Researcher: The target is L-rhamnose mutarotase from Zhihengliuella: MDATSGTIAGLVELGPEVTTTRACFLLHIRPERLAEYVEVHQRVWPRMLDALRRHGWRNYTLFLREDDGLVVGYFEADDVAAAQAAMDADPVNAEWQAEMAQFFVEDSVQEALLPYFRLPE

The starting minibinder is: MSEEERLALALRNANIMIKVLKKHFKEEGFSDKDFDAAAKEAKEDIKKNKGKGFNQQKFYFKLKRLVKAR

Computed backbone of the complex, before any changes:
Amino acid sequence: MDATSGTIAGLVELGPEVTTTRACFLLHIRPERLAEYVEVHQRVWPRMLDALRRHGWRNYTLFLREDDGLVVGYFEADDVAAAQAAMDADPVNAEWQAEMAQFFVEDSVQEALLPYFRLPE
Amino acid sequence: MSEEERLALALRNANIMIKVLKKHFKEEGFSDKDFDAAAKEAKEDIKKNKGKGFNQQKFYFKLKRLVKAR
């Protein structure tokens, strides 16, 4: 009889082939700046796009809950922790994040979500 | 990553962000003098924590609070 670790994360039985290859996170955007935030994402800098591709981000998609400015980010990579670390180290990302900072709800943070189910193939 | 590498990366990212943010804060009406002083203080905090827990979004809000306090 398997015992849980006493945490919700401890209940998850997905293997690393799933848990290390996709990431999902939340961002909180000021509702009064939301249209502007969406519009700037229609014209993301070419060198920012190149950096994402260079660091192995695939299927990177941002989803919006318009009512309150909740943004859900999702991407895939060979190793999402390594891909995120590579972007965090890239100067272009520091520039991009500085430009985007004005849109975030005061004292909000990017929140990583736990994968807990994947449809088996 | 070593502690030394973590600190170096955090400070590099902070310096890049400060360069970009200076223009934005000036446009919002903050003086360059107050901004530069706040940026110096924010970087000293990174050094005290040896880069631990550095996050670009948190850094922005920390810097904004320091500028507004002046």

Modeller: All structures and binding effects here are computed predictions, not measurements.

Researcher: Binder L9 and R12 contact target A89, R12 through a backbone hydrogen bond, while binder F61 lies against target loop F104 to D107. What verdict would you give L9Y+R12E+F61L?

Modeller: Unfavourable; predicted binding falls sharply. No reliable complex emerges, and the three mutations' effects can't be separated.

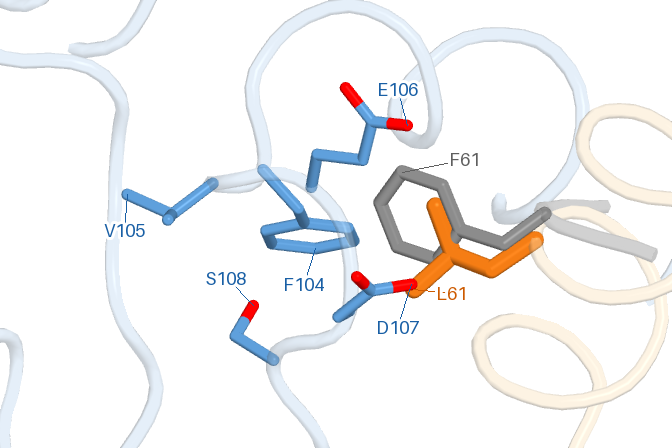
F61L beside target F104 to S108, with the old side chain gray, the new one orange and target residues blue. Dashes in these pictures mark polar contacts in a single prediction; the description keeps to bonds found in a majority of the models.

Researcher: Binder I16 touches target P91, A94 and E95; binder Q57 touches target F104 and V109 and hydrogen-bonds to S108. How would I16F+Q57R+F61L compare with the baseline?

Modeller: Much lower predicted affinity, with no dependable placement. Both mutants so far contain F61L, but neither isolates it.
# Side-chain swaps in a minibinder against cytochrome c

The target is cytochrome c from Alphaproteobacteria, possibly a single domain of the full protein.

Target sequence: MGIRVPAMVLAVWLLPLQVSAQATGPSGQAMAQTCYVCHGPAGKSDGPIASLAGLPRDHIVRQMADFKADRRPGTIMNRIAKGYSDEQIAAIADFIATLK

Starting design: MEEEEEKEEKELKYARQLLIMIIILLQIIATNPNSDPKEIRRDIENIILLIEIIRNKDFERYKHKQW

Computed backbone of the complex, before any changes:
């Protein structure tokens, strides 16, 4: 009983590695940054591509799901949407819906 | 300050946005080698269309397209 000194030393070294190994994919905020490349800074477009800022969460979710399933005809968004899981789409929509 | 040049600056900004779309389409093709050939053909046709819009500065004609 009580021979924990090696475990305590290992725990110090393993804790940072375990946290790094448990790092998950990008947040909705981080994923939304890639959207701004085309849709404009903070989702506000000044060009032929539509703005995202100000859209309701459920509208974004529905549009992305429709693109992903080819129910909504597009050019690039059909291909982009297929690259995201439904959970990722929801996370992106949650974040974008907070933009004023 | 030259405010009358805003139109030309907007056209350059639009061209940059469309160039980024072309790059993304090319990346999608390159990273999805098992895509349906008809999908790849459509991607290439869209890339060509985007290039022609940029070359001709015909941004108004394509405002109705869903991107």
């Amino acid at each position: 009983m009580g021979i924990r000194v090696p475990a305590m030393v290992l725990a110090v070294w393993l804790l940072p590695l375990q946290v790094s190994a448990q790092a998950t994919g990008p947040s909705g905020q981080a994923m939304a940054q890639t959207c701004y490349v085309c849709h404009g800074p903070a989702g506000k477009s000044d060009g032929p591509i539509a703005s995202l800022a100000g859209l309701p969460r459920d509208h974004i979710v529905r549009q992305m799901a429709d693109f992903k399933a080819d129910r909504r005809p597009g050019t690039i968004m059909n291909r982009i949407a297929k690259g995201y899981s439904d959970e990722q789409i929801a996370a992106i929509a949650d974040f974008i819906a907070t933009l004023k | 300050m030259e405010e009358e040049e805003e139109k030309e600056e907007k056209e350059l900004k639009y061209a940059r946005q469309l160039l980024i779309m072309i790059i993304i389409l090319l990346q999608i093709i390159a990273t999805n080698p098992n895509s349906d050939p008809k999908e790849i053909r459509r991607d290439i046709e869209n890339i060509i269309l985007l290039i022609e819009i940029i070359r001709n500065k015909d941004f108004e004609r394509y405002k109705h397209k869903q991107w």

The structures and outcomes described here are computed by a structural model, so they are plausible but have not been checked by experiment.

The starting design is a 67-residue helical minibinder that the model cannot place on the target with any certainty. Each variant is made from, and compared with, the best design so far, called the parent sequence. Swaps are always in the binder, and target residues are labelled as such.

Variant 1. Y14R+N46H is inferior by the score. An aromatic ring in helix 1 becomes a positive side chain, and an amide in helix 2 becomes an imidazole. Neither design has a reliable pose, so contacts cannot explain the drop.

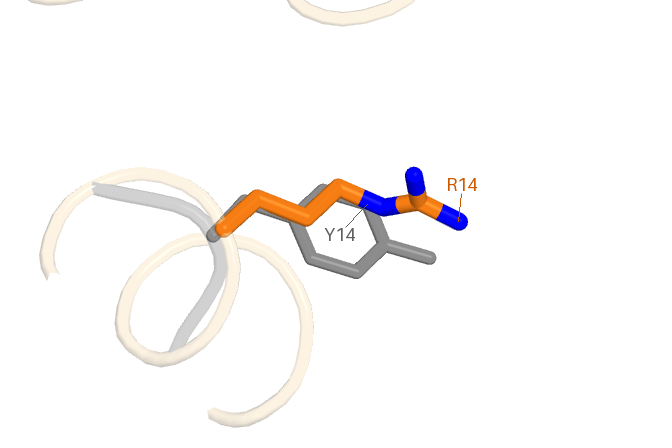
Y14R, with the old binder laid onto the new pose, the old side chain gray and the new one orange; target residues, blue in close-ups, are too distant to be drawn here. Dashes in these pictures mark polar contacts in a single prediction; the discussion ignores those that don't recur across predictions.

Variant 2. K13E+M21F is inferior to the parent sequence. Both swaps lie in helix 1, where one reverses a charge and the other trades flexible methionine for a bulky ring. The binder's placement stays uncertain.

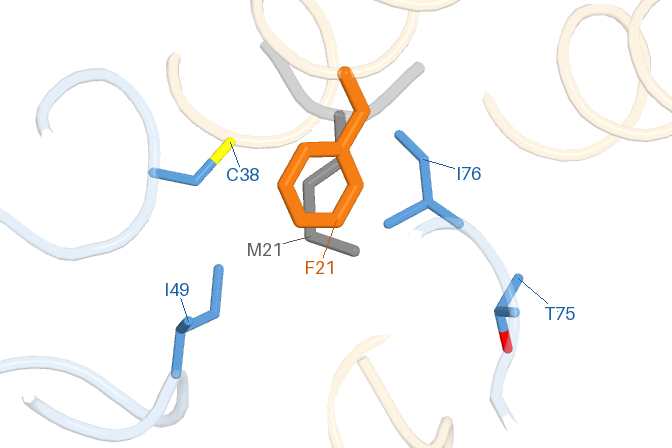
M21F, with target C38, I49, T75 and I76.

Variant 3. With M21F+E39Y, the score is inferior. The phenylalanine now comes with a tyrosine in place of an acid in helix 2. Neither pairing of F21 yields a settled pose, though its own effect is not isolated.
━━━━━━━━━━
### What is being asked
Above are some records. Copy each of their lines that holds the string "inferior".

### Solution to this exercise
Variant 1. Y14R+N46H is inferior by the score. An aromatic ring in helix 1 becomes a positive side chain, and an amide in helix 2 becomes an imidazole. Neither design has a reliable pose, so contacts cannot explain the drop.
Variant 2. K13E+M21F is inferior to the parent sequence. Both swaps lie in helix 1, where one reverses a charge and the other trades flexible methionine for a bulky ring. The binder's placement stays uncertain.
Variant 3. With M21F+E39Y, the score is inferior. The phenylalanine now comes with a tyrosine in place of an acid in helix 2. Neither pairing of F21 yields a settled pose, though its own effect is not isolated.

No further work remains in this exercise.